Why are Indian Express and other papers giving space to Chidambaram? Did they forget that he is out on bail?

Can an out-on-bail person write his opinions about matters of national concern in leading media houses

Chidambaram,Indian Express

(PC: Moneycontrol)

Just a few days after being released from Tihar jail on bail, P Chidambaram decided to write for various media houses including The Indian Express. The court has given bail to Chidambaram on the condition that he will not make a public statement, but, he held a press conference, and wrote on editorial pages of the various newspapers.

“Beginning today, I have resumed my column ‘Across the Aisle’ in the Indian Express and in 10 Indian languages,” tweeted Chidambaram.

The newspapers have given space to a person who is convicted in various corruption cases and spent more than three months in jail; this tells us about the sad state of Indian media.

The left-liberal media establishment collaborates with the opposition, mainly Congress which has nurtured and nourished it since the days of state monopoly over media, and spreads ruckus.

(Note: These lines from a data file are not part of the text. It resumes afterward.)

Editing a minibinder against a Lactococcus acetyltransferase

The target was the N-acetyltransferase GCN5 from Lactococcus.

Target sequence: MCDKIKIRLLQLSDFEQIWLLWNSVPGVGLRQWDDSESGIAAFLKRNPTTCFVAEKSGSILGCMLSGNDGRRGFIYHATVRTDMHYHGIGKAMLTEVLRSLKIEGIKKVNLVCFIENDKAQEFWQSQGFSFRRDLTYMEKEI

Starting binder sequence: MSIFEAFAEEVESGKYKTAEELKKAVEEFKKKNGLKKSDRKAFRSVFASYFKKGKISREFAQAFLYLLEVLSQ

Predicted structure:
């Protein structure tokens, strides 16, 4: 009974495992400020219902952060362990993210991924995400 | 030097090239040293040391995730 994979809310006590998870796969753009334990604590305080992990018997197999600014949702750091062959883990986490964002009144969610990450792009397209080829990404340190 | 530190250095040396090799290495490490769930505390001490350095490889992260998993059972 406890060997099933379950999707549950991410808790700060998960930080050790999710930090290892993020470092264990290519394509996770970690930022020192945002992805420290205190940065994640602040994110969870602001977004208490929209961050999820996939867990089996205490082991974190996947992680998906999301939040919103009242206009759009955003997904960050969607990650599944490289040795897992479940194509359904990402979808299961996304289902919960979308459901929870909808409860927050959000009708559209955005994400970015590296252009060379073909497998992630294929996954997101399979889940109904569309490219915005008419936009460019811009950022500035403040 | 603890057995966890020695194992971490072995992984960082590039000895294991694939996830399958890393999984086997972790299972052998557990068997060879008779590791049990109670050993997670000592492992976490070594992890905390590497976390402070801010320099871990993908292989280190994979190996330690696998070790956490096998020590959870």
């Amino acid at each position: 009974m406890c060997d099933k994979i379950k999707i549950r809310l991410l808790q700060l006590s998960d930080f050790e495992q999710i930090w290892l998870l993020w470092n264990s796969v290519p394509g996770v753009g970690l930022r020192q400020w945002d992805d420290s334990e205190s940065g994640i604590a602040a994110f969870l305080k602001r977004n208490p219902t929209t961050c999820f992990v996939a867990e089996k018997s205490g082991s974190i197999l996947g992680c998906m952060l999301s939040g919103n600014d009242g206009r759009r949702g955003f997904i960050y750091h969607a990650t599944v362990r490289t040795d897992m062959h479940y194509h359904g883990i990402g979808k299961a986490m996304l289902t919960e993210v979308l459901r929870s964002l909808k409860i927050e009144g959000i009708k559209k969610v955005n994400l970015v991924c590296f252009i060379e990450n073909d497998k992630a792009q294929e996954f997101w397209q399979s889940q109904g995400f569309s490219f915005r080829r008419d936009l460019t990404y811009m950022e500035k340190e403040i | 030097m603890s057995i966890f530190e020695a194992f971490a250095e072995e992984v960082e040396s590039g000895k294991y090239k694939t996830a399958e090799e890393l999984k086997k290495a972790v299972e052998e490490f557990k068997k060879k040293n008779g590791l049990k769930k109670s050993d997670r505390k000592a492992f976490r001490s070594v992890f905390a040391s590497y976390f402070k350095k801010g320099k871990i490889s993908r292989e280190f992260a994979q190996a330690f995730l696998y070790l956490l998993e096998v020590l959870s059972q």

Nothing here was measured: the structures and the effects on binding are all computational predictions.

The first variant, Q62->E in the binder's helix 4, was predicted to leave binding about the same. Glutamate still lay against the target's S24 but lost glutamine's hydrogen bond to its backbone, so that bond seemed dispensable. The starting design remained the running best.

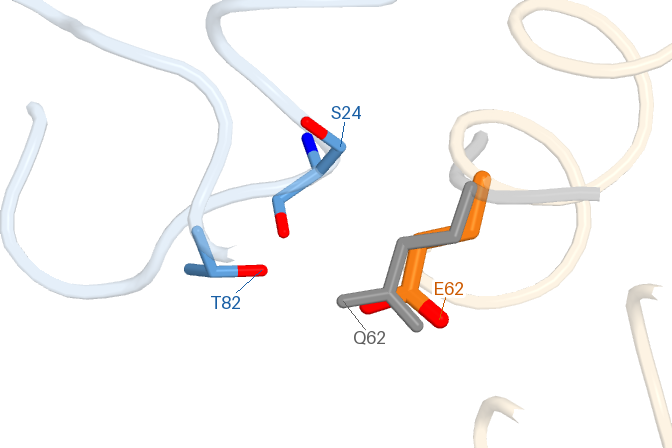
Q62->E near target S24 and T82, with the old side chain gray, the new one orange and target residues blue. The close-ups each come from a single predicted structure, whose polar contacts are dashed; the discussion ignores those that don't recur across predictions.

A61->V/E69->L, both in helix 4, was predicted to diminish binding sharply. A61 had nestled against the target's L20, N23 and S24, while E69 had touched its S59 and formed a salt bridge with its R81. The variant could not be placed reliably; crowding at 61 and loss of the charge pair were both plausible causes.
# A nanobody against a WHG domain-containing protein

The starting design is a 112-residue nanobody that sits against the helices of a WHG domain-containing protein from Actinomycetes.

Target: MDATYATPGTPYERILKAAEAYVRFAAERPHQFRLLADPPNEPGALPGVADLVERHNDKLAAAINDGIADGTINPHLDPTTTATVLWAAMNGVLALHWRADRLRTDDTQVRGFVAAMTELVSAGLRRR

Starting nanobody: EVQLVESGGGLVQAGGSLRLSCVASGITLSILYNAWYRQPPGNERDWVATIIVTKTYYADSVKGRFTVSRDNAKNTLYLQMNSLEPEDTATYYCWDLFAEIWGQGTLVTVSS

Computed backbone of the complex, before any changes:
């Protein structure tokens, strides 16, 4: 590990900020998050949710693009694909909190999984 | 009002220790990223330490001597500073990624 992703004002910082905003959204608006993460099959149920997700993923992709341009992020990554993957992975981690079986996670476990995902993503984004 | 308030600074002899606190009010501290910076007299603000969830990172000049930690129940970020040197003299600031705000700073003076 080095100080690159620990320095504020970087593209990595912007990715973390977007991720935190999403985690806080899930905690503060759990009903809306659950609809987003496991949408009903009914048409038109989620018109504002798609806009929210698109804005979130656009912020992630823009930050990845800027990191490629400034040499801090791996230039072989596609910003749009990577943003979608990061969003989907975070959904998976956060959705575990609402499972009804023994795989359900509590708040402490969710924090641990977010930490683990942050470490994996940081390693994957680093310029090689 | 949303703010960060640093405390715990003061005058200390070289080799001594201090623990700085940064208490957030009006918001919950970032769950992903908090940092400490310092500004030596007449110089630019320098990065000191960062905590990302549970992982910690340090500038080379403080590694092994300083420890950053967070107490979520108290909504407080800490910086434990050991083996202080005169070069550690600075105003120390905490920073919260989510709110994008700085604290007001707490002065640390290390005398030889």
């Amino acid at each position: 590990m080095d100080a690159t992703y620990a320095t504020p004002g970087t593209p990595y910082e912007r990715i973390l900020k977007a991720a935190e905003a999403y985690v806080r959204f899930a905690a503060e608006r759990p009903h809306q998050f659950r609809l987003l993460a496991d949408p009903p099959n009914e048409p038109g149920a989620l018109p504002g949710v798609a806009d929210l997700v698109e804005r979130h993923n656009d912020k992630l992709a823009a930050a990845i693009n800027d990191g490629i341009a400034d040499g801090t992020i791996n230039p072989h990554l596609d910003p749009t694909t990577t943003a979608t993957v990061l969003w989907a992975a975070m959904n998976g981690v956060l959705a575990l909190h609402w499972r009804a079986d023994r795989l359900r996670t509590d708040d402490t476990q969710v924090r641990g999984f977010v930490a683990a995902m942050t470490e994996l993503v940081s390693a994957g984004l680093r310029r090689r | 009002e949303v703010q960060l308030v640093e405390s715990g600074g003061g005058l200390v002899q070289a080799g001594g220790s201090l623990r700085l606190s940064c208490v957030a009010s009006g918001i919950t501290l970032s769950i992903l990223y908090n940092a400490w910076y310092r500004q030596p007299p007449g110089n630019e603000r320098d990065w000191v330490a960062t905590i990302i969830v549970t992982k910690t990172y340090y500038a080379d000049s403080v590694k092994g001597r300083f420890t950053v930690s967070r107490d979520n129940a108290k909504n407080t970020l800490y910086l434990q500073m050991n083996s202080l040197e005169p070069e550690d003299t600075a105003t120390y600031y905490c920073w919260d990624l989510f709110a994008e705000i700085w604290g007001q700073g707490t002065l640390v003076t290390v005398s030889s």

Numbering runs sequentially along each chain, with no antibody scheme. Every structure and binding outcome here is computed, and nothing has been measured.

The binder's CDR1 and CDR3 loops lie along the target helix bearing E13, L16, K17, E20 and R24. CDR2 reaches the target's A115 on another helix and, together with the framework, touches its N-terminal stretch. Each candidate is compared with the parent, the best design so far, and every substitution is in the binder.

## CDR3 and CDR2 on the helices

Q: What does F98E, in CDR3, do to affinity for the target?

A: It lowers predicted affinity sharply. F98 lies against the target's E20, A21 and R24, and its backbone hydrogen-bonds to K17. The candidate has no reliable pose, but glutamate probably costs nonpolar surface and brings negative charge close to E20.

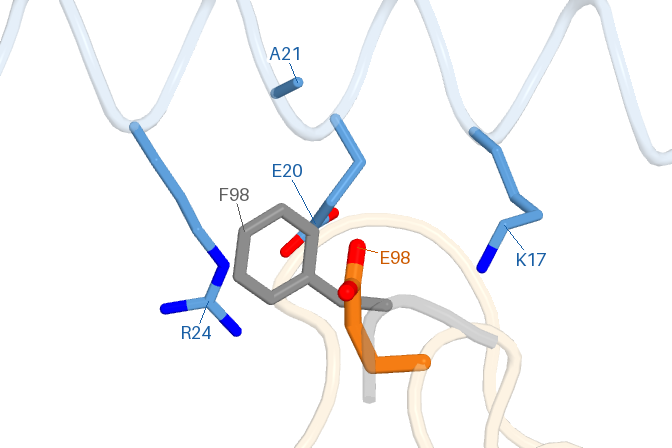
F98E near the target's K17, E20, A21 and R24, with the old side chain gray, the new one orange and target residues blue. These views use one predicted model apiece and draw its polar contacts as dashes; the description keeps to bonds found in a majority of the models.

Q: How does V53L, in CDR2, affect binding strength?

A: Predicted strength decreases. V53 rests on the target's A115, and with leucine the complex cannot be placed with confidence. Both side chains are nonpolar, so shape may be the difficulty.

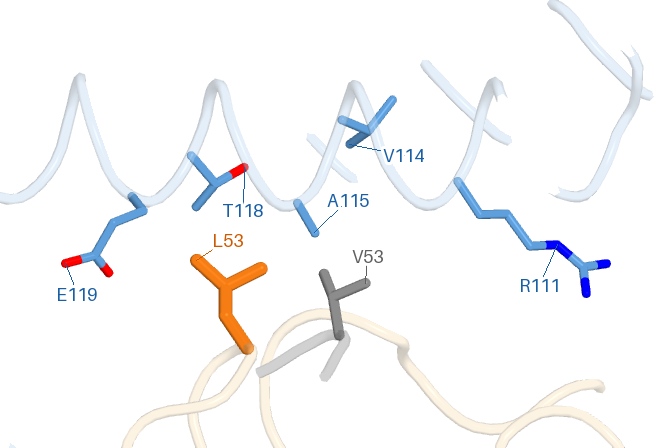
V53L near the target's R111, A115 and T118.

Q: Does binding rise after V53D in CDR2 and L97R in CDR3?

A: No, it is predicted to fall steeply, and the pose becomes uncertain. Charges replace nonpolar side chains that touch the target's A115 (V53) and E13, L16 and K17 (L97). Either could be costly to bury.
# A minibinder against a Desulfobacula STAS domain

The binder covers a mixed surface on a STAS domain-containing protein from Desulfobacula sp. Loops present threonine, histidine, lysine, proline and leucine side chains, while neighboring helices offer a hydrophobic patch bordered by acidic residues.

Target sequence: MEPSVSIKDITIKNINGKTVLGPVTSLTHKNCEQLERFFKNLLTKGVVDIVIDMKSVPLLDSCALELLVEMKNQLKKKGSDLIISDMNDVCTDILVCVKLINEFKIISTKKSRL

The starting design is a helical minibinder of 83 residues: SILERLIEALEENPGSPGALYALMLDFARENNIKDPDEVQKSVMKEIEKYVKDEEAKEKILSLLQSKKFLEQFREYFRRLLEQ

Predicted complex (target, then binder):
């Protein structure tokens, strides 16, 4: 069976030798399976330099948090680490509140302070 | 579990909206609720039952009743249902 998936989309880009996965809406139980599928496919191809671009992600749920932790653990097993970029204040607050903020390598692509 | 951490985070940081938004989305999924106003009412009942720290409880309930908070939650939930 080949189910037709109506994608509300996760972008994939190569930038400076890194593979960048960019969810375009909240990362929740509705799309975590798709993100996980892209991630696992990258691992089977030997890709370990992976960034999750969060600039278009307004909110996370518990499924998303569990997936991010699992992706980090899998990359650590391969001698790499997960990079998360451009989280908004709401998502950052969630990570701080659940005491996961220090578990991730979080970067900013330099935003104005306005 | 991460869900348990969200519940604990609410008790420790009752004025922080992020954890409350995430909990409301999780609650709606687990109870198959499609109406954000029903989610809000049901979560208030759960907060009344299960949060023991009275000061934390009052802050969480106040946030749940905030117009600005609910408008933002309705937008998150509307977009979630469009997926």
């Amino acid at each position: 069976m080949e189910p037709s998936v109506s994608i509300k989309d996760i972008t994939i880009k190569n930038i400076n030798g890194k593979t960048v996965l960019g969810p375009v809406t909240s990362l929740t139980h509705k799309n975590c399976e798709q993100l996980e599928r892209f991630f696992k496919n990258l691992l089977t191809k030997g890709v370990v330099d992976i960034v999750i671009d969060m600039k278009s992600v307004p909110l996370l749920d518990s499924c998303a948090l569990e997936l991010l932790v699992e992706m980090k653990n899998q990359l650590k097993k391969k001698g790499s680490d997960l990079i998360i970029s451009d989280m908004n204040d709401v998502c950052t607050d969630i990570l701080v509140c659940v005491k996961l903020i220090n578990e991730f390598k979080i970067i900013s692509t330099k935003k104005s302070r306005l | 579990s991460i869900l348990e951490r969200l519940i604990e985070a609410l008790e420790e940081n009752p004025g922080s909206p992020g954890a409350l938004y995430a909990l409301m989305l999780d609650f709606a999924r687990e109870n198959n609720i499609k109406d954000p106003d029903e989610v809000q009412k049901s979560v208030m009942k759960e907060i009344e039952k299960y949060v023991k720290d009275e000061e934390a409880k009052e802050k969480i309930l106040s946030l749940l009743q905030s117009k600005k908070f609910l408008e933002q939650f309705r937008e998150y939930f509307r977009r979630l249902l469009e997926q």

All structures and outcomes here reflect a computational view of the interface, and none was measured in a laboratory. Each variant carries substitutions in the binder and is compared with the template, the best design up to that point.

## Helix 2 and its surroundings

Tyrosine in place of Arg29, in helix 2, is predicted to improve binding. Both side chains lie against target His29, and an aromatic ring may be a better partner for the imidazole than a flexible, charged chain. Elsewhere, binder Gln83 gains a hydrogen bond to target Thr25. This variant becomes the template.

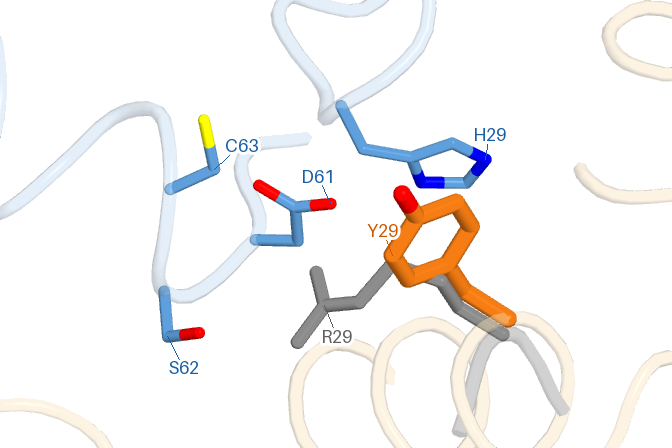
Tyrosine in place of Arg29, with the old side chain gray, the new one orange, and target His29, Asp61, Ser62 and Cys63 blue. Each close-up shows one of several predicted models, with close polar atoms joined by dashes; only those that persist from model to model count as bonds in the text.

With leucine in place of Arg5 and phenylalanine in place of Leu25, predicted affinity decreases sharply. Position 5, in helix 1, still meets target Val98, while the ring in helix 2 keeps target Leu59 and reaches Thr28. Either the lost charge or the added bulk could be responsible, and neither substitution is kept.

The state monopoly over media ended in last the few decades but the subservience of left-liberal media to Congress remains the same. The people in the media still pursue fear and rumor-mongering on the direction of their political masters.

P Chidambaram is among the most corrupt in the country. ED has already attached the family’s properties worth 54 crore rupees in Delhi, Ooty, Chennai, London and Spain in INX Media case.

P Chidambaram is the first finance minister of India to face probe in financial irregularity by any investigation agencies. He certainly comes across as a disgrace to the sanctity to the post of finance minister. There could not be anything worse than a country’s finance minister to be involved in a finance-related crime. He is also involved in many other illegalities including changing the affidavit in the Ishrat Jahan encounter, creating the myth of saffron terror, Aircel Maxis scam and 2G scam.

When the Supreme Court denied bail to former finance minister P Chidambaram in INX Media case, several media outlets pointed out that it was copy paste judgment from an unrelated case. The Indian Express, The Hindu, and several digital media outlets including ThePrint and The Wire had reported that the court’s order denying bail to P Chidambaram, resembled Supreme Court’s decision on a bail plea in 2017 Rohit Tandon money laundering case, to which court took a suo moto cognizance and asked newspapers to issue clarification. “There is no copy-paste as alleged” said the court.

Previously, N Ram, Chairman of Kasturi & Sons Limited and Publisher of ‘The Hindu’, has declared that there is “no evidence” against his old time friend- P Chidambaram. In a meeting of the Tamil Nadu Congress Committee (TNCC), organized to condemn the arrest of Chidambaram, N Ram played the role of investigation officer as well as judge. He said that a “monstrous injustice” has been done against P Chidambaram.

P Chidambaram is a longtime friend of N Ram and both were co-founders of socialist journal Radical Review in 1969. P Chidambaram and N Ram were born in Tamil Nadu in 1945 and have known each other since school and were college friends. Both studied at Loyola College, Chennai and Presidency College, Chennai. N Ram also claimed to introduce Chidambaram to Communist stalwart Prakash Karat in Madras in 1968. It is very clear that, to N Ram, friendship matters more that the ‘journalistic ethics’.

The anti-corruption stance taken by the left-liberal media establishment remains in front of the camera. In backrooms, they behave as tax evaders, money launderers, sexual predators, sycophants and what not. This establishment is responsible for informing the public, and in creating the public good, they must shed their biases and their personal dealings. The interesting thing is they cry foul and ‘political witch hunt’ when some legal action is taken against them. The establishment pleads for freedom of the press whenever their corporate wrongdoing is exposed but it is difficult to expect objectivity from these tainted media houses.